Esa injusta diferencia se sustenta en el falso escrúpulo moral que ha difundido la sociedad occidental, acompañada y perfeccionada perversamente con la visión fundamentalista de las religiones monoteístas que anatemizan y castigan a la homosexualidad, pero también por quienes, como el que escribe, aún vemos con el entrecejo fruncido las demostraciones públicas de afecto entre personas del mismo sexo. Todos, homosexuales y heterosexuales, somos las víctimas de los procesos de esa socialización cultural, y aunque no podamos revertir la matrización social que nos estigmatiza, somos los heterosexuales quienes tenemos la obligación histórica y moral, aún por encima de nuestros prejuicios, de desarrollar y estimular tolerancia y comprensión hacia cualquier manifestación de diversidad cultural, como un esfuerzo sincero de nuestra parte hacia unas personas tan iguales en virtudes y defectos a cualquier ser humano.

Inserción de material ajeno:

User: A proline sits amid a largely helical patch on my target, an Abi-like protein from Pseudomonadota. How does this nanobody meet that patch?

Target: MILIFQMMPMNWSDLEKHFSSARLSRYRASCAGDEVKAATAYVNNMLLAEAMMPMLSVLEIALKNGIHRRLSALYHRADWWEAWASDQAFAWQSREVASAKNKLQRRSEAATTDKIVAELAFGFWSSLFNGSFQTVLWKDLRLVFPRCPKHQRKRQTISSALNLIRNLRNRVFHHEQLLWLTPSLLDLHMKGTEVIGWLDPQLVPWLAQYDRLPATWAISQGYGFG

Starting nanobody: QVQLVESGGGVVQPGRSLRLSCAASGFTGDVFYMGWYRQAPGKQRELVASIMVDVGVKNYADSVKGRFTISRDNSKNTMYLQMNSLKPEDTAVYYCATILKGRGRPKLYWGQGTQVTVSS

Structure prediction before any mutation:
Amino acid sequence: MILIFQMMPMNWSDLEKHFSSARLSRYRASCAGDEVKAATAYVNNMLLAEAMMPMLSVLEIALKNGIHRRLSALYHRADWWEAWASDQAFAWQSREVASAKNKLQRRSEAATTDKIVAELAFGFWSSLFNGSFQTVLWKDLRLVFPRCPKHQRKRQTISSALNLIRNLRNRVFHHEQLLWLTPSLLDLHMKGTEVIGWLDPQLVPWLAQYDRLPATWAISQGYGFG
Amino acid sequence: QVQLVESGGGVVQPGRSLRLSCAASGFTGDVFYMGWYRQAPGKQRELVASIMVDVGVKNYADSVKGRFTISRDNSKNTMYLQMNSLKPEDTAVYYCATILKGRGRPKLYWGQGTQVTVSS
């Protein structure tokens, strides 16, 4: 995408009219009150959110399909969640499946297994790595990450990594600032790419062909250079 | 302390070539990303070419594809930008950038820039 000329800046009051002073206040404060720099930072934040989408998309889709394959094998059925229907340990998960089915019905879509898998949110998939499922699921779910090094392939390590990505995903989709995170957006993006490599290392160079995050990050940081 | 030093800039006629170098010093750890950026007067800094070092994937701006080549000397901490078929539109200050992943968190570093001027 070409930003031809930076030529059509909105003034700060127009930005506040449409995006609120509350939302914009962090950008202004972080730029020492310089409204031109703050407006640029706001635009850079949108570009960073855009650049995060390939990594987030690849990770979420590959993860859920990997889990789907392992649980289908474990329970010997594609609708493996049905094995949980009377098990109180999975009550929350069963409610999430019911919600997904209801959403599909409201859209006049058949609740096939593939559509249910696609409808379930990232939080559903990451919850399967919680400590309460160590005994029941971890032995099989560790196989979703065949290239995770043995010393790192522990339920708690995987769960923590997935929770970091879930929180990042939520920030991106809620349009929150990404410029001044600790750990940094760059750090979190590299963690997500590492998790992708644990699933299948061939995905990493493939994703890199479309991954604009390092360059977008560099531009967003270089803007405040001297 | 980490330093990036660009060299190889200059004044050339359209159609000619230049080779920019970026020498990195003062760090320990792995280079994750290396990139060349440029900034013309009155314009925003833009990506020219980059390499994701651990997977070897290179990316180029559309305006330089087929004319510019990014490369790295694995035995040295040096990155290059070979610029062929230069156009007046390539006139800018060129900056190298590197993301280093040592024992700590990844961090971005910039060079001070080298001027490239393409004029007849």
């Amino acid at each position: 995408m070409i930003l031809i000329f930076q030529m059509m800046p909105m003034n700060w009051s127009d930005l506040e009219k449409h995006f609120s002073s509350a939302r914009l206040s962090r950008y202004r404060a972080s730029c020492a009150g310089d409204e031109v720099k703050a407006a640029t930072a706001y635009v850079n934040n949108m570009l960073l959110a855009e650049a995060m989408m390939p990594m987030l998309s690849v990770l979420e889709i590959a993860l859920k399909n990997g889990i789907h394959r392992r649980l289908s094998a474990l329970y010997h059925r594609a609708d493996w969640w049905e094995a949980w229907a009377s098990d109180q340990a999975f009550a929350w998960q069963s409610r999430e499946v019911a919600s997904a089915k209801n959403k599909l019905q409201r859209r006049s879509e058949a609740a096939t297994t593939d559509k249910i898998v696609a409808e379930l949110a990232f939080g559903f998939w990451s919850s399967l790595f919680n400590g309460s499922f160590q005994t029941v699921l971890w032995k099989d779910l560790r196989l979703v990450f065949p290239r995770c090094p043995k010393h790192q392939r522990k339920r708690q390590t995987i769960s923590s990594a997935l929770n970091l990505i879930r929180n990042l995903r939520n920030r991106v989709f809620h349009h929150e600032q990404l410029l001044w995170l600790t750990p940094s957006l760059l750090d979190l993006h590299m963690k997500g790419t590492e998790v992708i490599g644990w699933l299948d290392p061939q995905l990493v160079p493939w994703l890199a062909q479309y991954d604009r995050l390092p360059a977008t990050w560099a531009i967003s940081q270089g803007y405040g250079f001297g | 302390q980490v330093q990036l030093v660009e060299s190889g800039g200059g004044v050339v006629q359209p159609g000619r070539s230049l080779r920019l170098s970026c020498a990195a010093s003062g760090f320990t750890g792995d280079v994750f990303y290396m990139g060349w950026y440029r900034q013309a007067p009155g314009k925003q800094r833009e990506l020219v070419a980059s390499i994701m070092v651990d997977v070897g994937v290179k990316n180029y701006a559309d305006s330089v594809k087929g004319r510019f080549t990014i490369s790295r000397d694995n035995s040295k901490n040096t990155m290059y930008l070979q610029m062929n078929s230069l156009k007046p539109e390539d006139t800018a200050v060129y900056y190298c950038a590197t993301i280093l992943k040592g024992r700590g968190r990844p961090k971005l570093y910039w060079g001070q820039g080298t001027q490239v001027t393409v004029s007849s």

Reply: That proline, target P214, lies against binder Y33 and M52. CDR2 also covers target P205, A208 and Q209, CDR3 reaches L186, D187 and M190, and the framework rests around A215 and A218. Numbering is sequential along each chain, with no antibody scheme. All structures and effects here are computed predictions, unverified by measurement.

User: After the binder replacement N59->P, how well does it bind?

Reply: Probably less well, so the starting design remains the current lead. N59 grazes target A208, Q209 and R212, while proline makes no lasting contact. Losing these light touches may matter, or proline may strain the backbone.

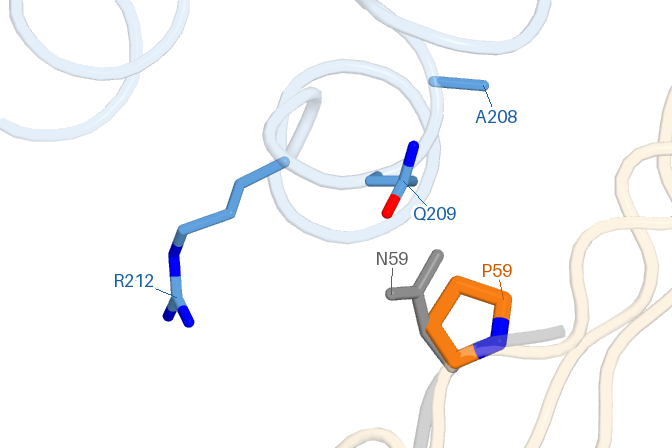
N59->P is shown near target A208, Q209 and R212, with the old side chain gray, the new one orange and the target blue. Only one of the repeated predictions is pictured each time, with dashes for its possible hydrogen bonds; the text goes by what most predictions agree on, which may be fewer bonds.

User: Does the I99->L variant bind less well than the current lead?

Si con nuestro silencio y nuestra conducta continuamos respaldando la segregación social a un grupo de nuestros semejantes por su preferencia sexual... Si permitimos que nuestros prejuicios culturales se impongan a la razón entonces estaremos fomentando el castigo a la diversidad, en este caso por preferencias sexuales, pero que mañana puede ser por otros motivos baladíes, como la segregación a los zurdos, a los incapacitados o ¿Por qué no? A los que no respondamos a un determinado patrón estético. El silencio y los prejuicios culturales son la cerradura y la llave que le cierra las puertas a una hermosa cajera de banco, a un fornido mecánico automotriz y a una promesa teatral, porque paradójicamente son los mismos instrumentos que abren una ventana hacia el más oscuro y vergonzoso pasado de la humanidad.
Por mi parte, y a contrapelo de mi carga cultural, estoy haciendo el esfuerzo sincero por no arrugar más el entrecejo al observar a un hombre o a una mujer manifestar públicamente su afecto a otro de su mismo sexo. No es fácil a mi edad pero es necesario para estimular la tolerancia y la comprensión. Y tú, respetado lector ¿Cómo enfrentas este conflicto cultural que plantea la diversidad de género?